Several boilers that are still in service tend to use a traditional mechanical linkage system, in which the fuel and air rates are all at once positioned using a single common actuator in conjunction with mechanical linkages. This structure is not only necessarily restricted by design, but it is also vulnerable to quality management fluctuations and drop-off due to the drifting of mechanical linkages induced by wear.
In the 1980s, the Linkageless Burner Control was launched with the first electronic fuel-to-air ratio control system; it is usually introduced as a combustion control system. The potential benefits of the system became much more evident over time and continued improvement.
By completely doing away with the linkages themselves, the control system eliminates both the obvious problems associated with the traditional mechanical linkage. The mechanical arrangement is replaced with a system that uses a Programmable Logic Controller (PLC), a flue gas analyzer, as well as individual step-less servo motors to effectively control the fuel rate and air rate.
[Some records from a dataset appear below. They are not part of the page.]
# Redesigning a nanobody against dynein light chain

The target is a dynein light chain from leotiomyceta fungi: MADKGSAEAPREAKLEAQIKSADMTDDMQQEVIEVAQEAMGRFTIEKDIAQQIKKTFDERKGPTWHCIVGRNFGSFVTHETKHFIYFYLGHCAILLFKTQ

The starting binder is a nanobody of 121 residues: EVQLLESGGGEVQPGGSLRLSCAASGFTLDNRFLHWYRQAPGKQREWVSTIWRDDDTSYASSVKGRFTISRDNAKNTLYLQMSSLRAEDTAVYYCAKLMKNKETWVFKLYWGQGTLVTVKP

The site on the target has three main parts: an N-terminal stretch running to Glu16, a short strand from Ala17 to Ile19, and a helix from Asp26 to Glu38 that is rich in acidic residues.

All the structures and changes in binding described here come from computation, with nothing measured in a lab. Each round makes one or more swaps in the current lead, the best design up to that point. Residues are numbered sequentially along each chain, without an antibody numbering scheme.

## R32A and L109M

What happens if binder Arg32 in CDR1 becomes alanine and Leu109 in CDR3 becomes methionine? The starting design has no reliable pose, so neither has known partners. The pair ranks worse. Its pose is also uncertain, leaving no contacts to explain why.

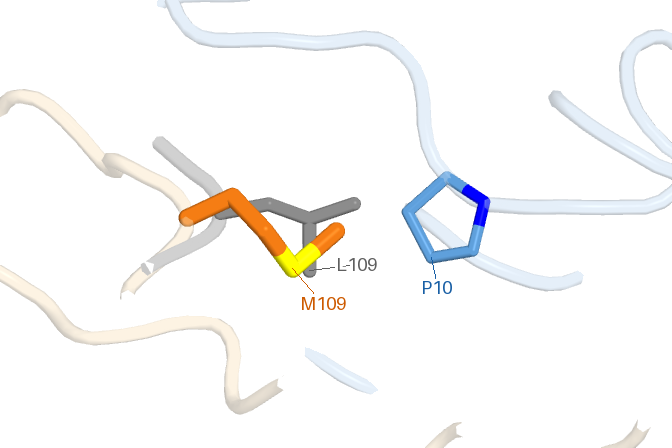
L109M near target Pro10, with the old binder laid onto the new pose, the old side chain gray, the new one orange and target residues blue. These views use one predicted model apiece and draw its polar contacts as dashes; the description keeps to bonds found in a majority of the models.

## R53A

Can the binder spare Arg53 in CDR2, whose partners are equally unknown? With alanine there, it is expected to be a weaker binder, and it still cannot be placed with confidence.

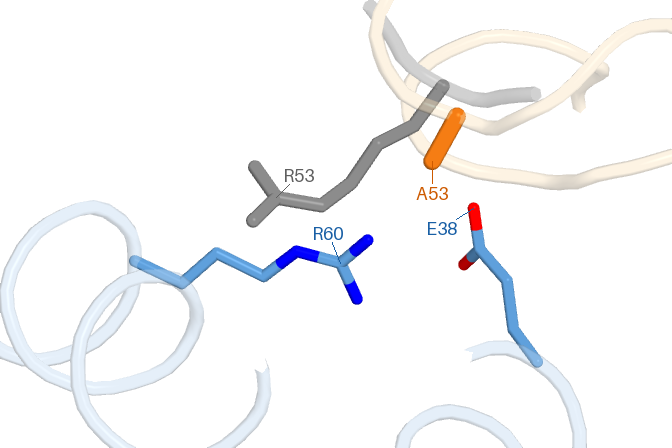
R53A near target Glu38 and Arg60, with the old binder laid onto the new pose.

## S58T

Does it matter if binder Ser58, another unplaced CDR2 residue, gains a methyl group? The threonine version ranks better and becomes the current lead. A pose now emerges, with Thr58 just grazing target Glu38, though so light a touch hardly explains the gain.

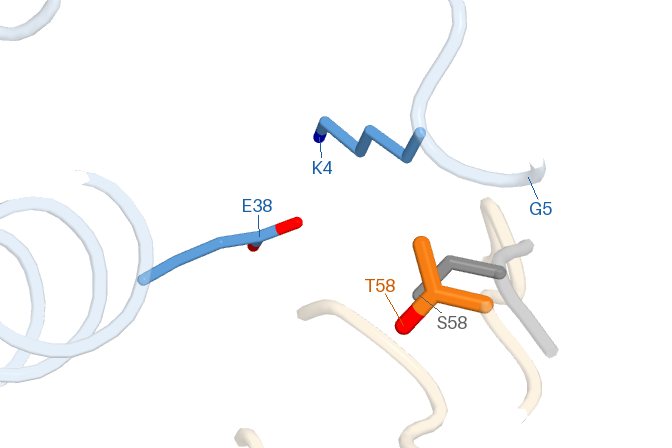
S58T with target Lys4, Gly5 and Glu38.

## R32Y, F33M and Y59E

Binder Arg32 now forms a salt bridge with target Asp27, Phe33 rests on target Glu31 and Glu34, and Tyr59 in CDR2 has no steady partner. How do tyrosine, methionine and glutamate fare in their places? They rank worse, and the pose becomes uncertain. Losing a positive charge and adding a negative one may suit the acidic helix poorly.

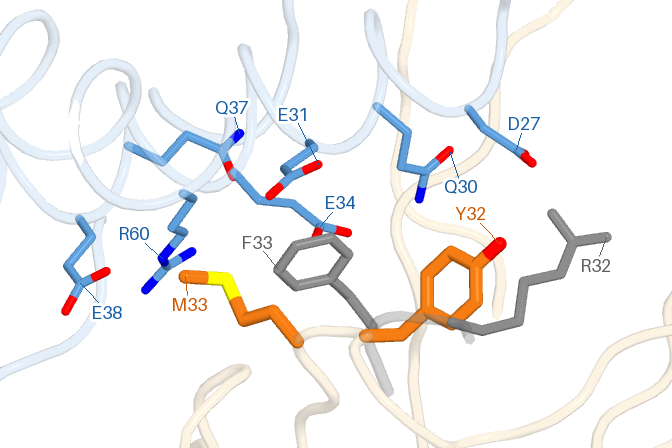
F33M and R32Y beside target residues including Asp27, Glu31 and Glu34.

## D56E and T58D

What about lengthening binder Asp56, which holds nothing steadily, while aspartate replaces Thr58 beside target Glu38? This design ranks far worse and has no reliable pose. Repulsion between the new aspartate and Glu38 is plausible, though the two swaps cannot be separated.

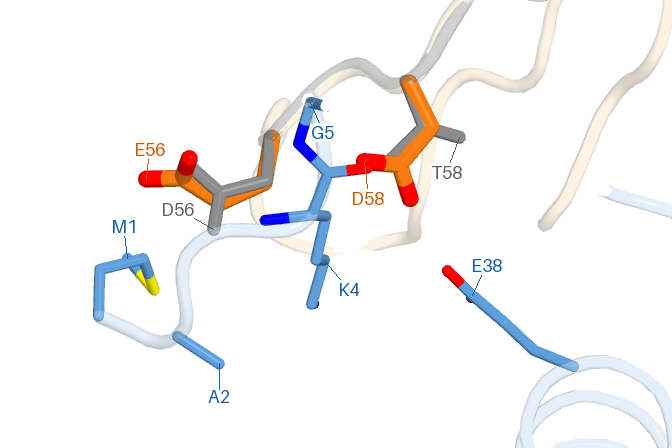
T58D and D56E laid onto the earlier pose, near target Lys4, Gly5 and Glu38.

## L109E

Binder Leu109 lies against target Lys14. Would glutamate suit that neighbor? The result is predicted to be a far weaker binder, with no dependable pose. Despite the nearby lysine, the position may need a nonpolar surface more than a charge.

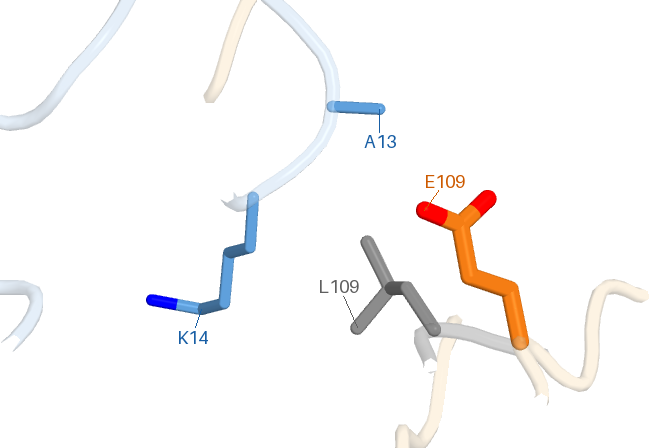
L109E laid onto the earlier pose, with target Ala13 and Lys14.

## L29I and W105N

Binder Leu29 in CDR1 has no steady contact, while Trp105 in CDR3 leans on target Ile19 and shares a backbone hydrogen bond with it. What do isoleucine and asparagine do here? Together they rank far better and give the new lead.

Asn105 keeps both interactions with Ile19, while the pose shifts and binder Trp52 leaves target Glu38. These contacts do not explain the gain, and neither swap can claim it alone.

The PLC extracts data from the flue gas analysis tool which detects and reports CO2, O2 & CO values in the flue gas, and afterward modulates the two independent servo motors to optimize the air and fuel ratio.
The system is indeed superior in its design because it offers much more combustion efficiency which results not only in lesser fuel consumption, but also has the significant benefits of PLC programming, and with rock-stable accuracy and reliability of the steady servo controller engines being precise.
Another unique feature of Linkageless systems is that they can be expanded with options and functionalities to fulfill an individual facility’s demands and operator preferences by introducing additional Draft Control, O2 trim, Touch Screen Display, and Emissions Monitoring with printed readout capacities. Furthermore, the fact that almost all burner and boiler can be converted to Linkageless Control leading to massive fuel savings, reducing emissions, flexibility of control, and consistency of operating conditions implies the cost of conversion is conveniently counterbalanced by the system’s effectiveness.